◆ Problem details:
Copy exactly the stretch of data below from the line with "The starting design" through the line with "The two are", including both of those lines.

◇ ◇ ◇ ◇ ◇

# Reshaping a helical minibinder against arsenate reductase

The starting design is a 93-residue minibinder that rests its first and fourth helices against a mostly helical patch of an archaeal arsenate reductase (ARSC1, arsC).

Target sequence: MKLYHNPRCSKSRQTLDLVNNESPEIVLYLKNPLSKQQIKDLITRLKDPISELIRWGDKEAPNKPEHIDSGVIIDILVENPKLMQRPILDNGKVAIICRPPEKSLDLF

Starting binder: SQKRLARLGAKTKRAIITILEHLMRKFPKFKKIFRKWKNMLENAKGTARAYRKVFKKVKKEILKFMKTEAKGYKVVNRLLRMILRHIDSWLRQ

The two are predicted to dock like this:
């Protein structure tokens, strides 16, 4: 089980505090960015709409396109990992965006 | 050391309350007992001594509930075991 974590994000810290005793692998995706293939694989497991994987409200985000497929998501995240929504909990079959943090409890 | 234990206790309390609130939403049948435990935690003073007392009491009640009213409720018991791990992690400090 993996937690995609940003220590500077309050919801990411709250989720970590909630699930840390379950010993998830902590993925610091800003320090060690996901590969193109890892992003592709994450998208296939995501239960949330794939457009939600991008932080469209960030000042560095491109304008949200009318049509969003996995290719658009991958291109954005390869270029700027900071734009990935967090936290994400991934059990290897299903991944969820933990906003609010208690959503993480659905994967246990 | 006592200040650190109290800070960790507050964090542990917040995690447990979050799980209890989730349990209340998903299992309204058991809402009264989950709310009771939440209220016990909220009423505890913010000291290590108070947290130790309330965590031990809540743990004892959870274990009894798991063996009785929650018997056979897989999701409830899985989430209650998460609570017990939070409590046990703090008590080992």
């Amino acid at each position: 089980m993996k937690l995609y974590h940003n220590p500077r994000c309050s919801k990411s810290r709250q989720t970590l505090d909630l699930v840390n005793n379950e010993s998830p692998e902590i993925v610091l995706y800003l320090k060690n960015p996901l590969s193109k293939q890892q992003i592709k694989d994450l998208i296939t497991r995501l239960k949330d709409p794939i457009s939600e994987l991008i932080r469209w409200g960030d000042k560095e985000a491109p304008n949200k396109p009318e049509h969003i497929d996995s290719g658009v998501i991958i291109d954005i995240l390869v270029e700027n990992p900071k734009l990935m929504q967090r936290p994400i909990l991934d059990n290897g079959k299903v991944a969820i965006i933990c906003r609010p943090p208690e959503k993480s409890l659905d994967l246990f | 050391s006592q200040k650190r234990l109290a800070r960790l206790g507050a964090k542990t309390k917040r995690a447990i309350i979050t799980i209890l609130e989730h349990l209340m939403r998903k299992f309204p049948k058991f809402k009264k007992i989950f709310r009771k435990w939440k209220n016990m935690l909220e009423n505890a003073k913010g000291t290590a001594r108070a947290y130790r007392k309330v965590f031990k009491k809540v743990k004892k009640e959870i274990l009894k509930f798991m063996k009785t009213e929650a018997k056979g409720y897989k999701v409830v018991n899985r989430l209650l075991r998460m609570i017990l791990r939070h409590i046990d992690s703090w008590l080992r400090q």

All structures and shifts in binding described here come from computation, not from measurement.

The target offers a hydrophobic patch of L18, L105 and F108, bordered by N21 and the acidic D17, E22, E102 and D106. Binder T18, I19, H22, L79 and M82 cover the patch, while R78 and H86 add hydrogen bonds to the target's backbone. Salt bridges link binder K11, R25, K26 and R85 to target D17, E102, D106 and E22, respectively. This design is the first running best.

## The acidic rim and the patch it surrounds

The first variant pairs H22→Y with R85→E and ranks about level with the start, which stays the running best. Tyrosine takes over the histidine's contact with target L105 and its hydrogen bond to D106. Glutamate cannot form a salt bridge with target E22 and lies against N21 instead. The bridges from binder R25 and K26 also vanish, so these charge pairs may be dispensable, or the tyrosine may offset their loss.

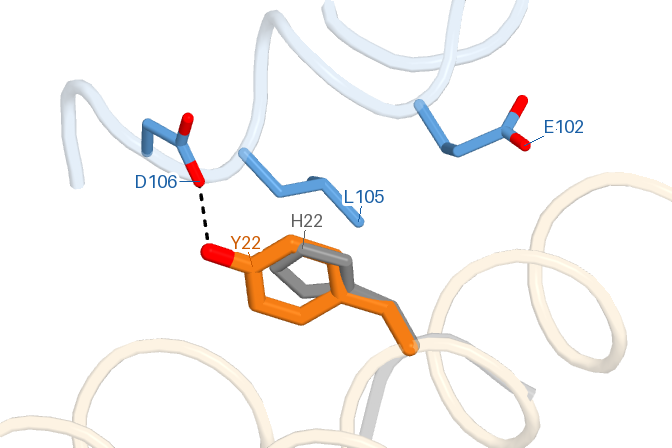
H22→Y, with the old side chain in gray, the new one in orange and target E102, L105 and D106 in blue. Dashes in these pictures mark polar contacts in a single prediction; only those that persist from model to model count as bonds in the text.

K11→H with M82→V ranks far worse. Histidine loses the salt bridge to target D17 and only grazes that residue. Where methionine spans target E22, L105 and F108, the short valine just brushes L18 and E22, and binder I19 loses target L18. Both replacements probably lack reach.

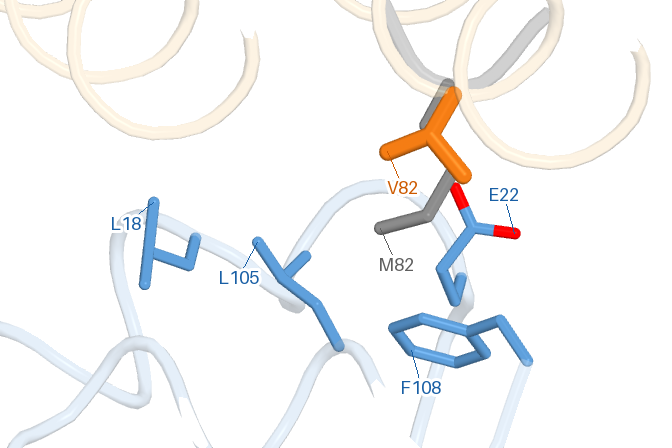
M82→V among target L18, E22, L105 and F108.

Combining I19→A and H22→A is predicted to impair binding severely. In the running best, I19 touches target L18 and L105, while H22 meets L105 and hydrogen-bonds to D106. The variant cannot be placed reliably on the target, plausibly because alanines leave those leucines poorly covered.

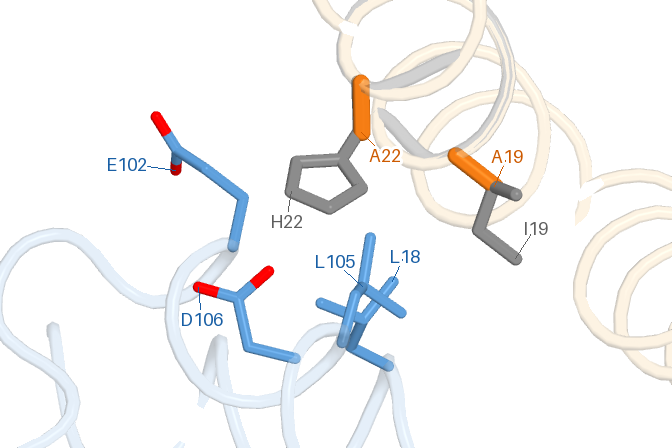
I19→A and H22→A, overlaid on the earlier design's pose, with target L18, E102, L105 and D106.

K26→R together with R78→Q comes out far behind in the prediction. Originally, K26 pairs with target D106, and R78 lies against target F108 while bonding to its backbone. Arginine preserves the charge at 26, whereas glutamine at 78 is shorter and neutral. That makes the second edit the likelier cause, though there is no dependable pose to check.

◇ ◇ ◇ ◇ ◇

◆ The completed task:
The starting design is a 93-residue minibinder that rests its first and fourth helices against a mostly helical patch of an archaeal arsenate reductase (ARSC1, arsC).

Target sequence: MKLYHNPRCSKSRQTLDLVNNESPEIVLYLKNPLSKQQIKDLITRLKDPISELIRWGDKEAPNKPEHIDSGVIIDILVENPKLMQRPILDNGKVAIICRPPEKSLDLF

Starting binder: SQKRLARLGAKTKRAIITILEHLMRKFPKFKKIFRKWKNMLENAKGTARAYRKVFKKVKKEILKFMKTEAKGYKVVNRLLRMILRHIDSWLRQ

The two are predicted to dock like this:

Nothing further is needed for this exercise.